Un an et demi après touché le fond, Jérémy Chardy est pour la première fois en quarts de finale d'un tournoi du Grand Chelem à l'Open d'Australie, où il joue le meilleur tennis de sa carrière sous les yeux d'une supportrice de luxe, Serena Williams.
Vainqueur à Wimbledon chez les juniors en 2005, huitième de finaliste à Roland-Garros trois ans plus tard avec un dossard de 145e mondial, "Jim" était parti sur des bases élevées avant de subir un coup de frein dont il commence tout juste à se remettre, à l'âge de 25 ans.
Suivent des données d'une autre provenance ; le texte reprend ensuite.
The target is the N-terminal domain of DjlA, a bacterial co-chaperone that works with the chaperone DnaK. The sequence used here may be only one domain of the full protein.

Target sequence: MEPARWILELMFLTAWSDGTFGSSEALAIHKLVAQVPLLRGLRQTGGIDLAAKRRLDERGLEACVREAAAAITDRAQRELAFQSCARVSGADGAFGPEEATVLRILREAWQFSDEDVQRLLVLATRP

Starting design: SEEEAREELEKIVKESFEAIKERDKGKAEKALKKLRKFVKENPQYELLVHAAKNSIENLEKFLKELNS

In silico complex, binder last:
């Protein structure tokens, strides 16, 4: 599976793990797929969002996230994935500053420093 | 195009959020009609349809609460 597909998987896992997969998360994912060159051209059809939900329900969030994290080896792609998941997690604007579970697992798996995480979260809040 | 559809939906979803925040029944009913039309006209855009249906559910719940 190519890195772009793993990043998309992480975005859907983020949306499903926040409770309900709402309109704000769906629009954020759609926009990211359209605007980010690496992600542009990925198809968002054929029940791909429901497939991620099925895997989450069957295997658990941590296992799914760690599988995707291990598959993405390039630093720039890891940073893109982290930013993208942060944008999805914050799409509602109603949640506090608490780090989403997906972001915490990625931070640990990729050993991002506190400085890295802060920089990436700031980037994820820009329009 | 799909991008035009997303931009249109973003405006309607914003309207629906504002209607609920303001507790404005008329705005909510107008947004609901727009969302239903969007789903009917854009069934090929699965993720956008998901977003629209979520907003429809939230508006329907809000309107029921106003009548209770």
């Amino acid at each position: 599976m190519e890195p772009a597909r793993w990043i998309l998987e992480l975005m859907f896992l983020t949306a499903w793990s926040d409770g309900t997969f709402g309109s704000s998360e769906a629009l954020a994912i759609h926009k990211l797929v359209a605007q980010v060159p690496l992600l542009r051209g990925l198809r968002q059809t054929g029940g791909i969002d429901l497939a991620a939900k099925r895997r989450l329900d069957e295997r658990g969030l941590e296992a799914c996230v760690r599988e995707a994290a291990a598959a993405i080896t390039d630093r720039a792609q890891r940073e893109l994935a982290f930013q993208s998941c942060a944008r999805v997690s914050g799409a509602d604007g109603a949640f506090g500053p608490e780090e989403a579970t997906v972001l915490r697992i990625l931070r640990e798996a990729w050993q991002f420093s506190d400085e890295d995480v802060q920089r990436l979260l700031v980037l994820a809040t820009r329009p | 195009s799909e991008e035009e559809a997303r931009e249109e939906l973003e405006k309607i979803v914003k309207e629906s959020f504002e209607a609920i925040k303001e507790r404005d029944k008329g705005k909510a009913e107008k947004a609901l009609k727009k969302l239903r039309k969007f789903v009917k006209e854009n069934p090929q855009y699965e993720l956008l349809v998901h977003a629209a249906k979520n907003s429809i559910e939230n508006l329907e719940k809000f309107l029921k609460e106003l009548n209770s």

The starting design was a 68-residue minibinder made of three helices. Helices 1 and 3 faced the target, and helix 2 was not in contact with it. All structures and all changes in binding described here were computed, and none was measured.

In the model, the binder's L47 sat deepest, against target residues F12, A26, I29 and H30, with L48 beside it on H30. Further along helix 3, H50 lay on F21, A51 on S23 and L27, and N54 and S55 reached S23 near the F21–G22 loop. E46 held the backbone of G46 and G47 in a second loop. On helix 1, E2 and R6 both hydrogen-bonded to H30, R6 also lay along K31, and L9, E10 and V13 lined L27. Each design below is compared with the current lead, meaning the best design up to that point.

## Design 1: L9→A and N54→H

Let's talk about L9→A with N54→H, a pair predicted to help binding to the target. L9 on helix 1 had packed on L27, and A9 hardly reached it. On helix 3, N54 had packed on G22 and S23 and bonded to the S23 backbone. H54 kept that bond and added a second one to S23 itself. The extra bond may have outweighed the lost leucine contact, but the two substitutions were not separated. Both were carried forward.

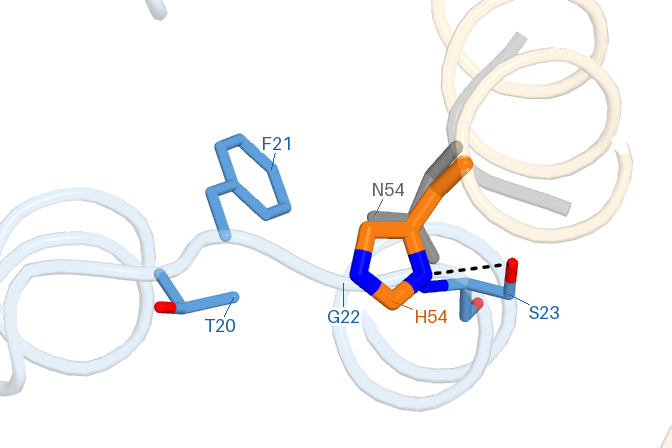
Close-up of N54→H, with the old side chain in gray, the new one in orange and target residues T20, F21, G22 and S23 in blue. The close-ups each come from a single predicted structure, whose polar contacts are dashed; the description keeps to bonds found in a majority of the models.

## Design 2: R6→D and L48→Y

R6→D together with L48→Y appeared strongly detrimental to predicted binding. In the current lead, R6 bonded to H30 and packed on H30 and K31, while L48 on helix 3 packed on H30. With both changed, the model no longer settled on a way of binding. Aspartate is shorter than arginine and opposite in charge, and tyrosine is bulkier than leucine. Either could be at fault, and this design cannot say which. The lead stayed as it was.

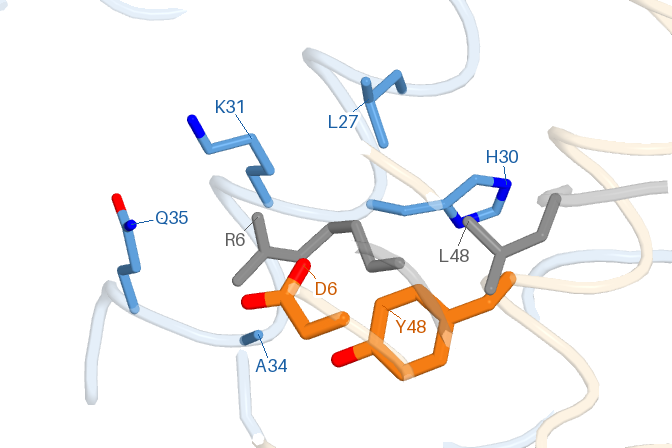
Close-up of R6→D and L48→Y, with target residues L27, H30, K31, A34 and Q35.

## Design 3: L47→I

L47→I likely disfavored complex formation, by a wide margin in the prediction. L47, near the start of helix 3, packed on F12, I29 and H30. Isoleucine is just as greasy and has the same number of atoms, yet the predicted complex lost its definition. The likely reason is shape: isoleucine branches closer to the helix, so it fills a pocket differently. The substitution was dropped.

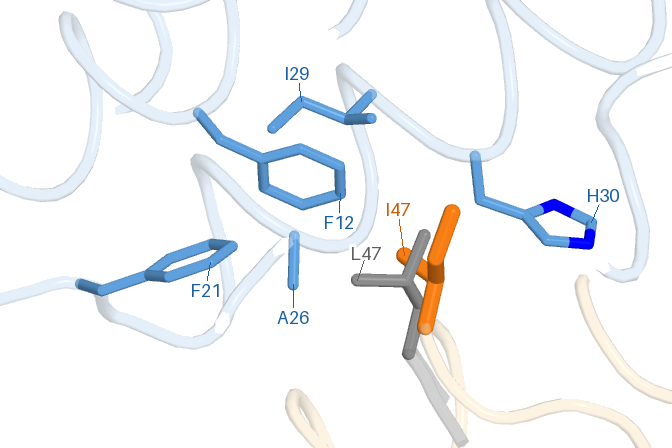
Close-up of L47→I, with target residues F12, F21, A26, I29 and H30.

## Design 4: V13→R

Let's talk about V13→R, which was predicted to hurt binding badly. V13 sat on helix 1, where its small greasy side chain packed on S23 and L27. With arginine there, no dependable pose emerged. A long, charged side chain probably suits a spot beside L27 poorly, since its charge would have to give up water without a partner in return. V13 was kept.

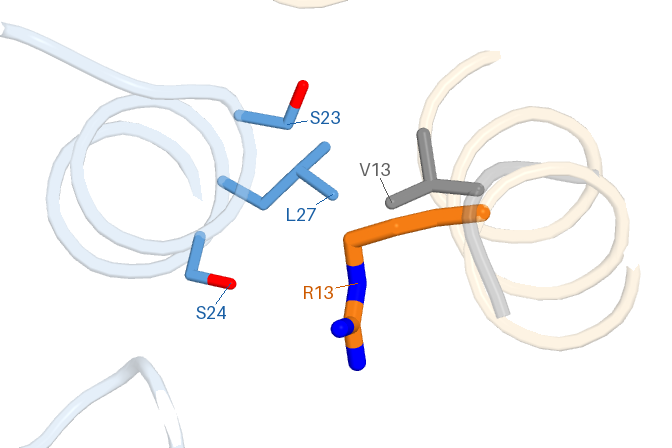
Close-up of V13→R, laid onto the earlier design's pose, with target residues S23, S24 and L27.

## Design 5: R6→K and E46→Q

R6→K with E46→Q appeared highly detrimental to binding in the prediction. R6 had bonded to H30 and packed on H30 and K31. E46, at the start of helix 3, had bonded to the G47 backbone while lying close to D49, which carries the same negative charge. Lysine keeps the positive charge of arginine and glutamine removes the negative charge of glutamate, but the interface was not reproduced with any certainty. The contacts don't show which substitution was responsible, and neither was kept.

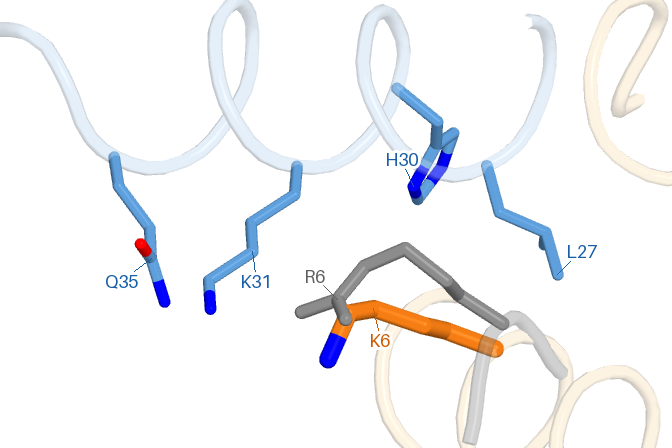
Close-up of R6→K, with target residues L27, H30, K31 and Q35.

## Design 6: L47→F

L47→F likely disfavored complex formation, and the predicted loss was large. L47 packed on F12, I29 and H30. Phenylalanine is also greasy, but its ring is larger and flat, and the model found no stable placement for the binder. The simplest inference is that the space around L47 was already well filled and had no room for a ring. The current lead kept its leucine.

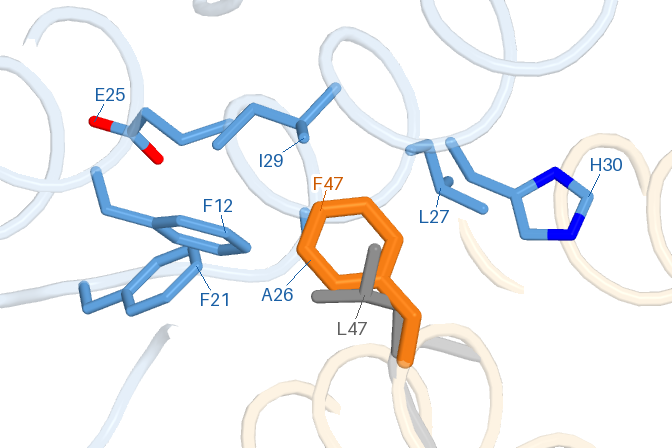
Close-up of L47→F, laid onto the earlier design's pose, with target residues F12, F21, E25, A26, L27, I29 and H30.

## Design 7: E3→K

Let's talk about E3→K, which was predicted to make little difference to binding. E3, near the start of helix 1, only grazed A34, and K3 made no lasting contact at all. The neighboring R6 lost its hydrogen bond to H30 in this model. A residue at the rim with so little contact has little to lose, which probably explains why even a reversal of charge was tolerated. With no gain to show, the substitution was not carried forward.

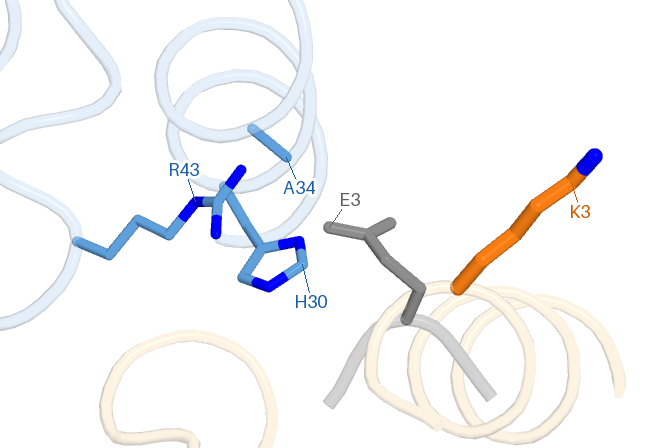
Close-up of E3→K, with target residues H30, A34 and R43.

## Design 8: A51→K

Avril 2011, le Palois, blanc comme un linge et les larmes aux yeux, convoque une conférence de presse à Monte-Carlo, où il vient de nouveau de perdre, pour rendre public le litige qui l'oppose à Frédéric Fontang.
Son entraîneur depuis toujours, ce "deuxième père" comme il le décrit alors, vient de lui envoyer, sur le court, un huissier qui l'assigne en justice pour rupture de contrat. Condamné en avril 2012 à lui verser 180.000 euros, Chardy a traîné l'affaire comme un boulet, "la pire période de ma vie", dit-il.
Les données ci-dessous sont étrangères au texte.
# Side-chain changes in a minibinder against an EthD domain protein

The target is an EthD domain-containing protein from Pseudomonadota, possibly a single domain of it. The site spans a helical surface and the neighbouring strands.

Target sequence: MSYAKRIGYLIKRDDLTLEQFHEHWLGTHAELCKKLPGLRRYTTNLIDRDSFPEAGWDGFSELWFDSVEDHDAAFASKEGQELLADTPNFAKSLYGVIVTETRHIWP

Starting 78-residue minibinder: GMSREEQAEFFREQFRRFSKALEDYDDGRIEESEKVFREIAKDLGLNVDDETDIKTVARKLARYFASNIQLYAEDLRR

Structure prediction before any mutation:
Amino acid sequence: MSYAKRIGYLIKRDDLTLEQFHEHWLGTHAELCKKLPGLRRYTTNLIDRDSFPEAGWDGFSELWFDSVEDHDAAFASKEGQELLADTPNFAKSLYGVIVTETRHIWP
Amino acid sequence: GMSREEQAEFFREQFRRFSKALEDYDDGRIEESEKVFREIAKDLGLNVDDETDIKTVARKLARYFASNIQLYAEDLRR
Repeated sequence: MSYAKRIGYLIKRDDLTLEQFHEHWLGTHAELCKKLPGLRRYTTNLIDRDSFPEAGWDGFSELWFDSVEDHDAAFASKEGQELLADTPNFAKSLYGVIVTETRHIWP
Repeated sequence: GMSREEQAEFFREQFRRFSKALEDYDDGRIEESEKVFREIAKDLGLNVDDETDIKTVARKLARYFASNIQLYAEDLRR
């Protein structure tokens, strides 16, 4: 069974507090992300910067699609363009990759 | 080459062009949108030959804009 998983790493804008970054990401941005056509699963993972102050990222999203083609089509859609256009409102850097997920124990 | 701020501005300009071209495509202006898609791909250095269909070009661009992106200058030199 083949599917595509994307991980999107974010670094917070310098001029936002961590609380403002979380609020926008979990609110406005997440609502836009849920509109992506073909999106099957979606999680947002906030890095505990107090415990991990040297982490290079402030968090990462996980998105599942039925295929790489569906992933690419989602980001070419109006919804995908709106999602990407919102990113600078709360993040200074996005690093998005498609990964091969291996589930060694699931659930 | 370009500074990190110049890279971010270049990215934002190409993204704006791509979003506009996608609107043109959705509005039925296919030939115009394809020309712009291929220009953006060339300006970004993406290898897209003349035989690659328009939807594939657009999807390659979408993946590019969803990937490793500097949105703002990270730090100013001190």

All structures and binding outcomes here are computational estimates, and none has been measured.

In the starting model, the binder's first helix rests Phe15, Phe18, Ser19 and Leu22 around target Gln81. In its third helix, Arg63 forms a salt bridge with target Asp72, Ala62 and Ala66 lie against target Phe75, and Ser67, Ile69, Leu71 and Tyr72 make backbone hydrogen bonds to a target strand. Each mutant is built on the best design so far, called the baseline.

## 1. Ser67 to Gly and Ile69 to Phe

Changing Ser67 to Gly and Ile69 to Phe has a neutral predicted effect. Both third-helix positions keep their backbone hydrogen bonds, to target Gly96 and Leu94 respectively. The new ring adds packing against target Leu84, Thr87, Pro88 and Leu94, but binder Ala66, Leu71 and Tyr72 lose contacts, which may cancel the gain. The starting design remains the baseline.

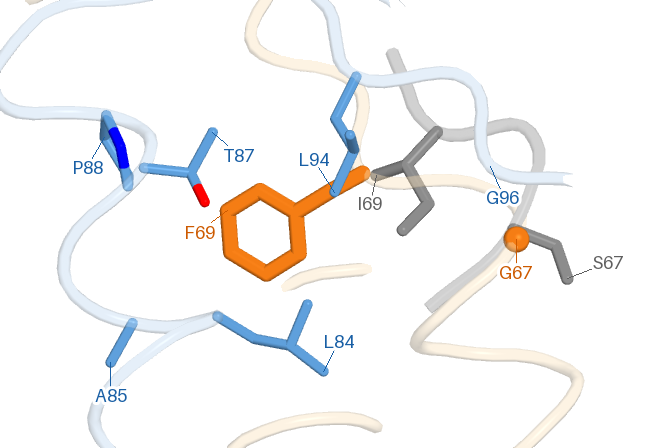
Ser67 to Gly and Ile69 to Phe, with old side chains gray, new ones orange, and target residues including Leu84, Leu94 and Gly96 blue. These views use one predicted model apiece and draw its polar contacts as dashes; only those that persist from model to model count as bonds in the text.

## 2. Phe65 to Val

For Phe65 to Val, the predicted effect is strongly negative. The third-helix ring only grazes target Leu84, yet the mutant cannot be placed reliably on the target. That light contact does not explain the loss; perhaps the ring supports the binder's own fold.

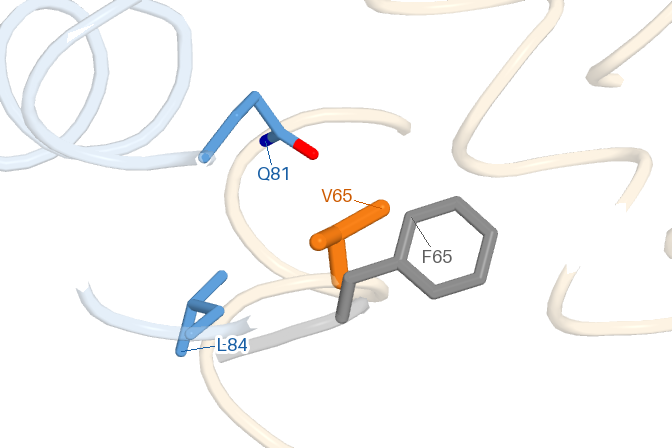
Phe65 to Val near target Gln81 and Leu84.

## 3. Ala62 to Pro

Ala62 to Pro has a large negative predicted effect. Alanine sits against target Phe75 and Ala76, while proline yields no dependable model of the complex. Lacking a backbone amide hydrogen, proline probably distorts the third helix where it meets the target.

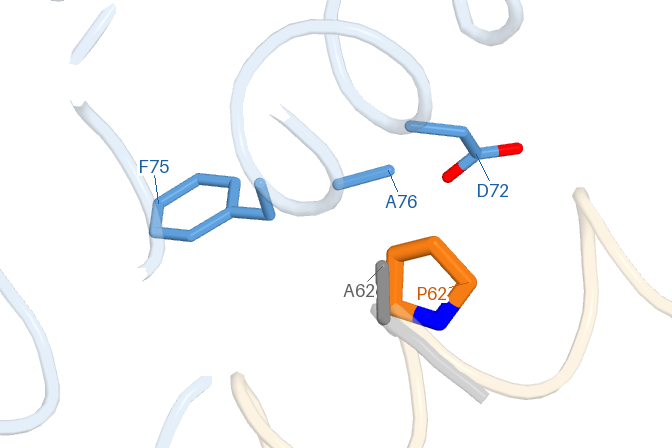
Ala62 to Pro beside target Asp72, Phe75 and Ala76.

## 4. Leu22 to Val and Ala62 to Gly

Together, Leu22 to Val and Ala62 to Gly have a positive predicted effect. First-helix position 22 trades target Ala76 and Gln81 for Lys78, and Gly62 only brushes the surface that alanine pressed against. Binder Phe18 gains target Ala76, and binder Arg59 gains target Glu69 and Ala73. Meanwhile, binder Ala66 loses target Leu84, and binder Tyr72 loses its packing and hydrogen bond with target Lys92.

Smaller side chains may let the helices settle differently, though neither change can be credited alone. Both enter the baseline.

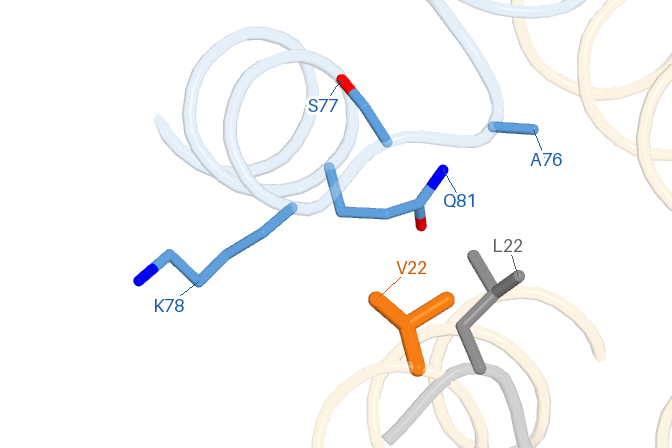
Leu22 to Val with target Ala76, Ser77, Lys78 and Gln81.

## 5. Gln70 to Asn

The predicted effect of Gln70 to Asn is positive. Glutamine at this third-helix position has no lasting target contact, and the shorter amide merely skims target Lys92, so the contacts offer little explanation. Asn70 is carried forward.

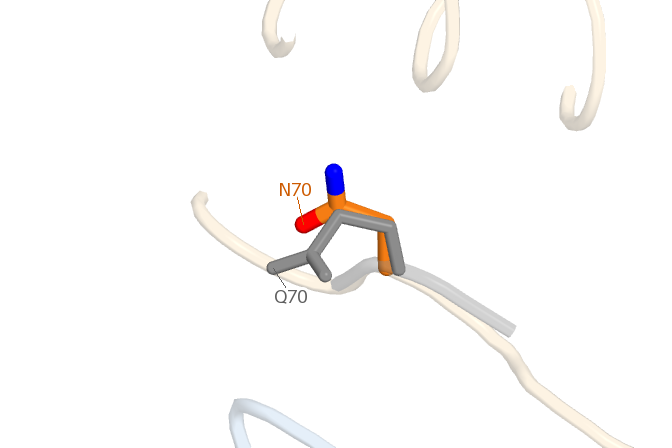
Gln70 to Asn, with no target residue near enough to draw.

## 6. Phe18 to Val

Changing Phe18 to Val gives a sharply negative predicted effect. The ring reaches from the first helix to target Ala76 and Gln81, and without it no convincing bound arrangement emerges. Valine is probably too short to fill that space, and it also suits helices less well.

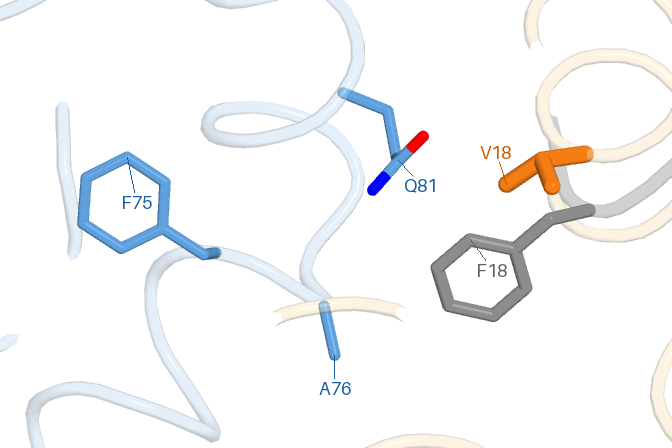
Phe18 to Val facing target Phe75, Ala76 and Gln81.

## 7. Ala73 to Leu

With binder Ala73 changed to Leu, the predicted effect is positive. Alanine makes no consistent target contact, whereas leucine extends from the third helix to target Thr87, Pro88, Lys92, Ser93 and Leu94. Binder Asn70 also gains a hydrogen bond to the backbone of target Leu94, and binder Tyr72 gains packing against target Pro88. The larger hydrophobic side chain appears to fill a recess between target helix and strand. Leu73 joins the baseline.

"Quand il m'a appelé au printemps 2011, il était effondré", raconte Patrick Mouratoglou qui a alors pris en main l'enfant de Boeil-Bezing (Pyrénées atlantiques) pendant six mois avant de le confier à un coach de son Académie éponyme, Kerei Abakar.
Relégué bien au-delà de la 100e place mondiale, Chardy entame alors une lente reconstruction, s'étoffant physiquement et ajoutant des "armes" à son arsenal déjà riche d'un service et d'un coup droit fulgurants.
"L'Académie (Mouratoglou) m'a beaucoup aidé. Les gens là-bas me poussaient à l'entraînement chaque jour même si je n'avais pas de résultats. Aujourd'hui je suis récompensé. C'est encore plus beau après tout ce que j'ai traversé", souligne le joueur, vainqueur 5-7, 6-3, 6-2, 6-2 d'Andreas Seppi lundi.
Au centre du renouveau, Kerei Abakar tient une place essentielle. "C'est mon coach, mais c'est mon ami aussi. On a une relation fusionnelle. On bosse dur et dès que c'est fini, on est potes. Je suis heureux de partager ça avec lui."
Entouré, placé dans un cadre bienveillant, Chardy reprend doucement confiance en lui au sein de sa "nouvelle famille" dans laquelle trône l'Américaine Serena Williams, entraînée par Patrick Mouratoglou.
"C'est une grande championne. Je sais qu'elle a regardé tout mon match à la télé aujourd'hui. Elle me félicite à chaque fois. Je suis ses matches aussi. C'est marrant, elle est sympa, je ne la vois plus trop comme la N.1 mondiale", raconte Chardy qui a appris à mieux connaître Serena, N.3 mondial en réalité, lors du traditionnel stage hivernal de l'Académie à l'Ile Maurice.
Capable de gros coups d'éclat, persuadé "de pouvoir battre tout le monde quand je suis en confiance", Chardy attendait cette stabilité pour s'épanouir, ce qui n'a certainement pas échappé au nouveau capitaine de Coupe Davis Arnaud Clément au moment de donner sa première liste mardi.
Promis à entrer dans le Top 25 lundi prochain, Chardy refuse de se fixer des objectifs en termes de classement. "Ce ne sont que des chiffres", dit-il
Mais il s'apprête bien à sortir de l'ombre dans lequel ses résultats, mais aussi son histoire l'ont maintenu jusqu'alors. "Je vis ça très bien, je fais mon truc de mon côté, je joue au tennis pour moi et mes proches. Mais si je continue à jouer comme ça, les gens vont apprendre à me connaître."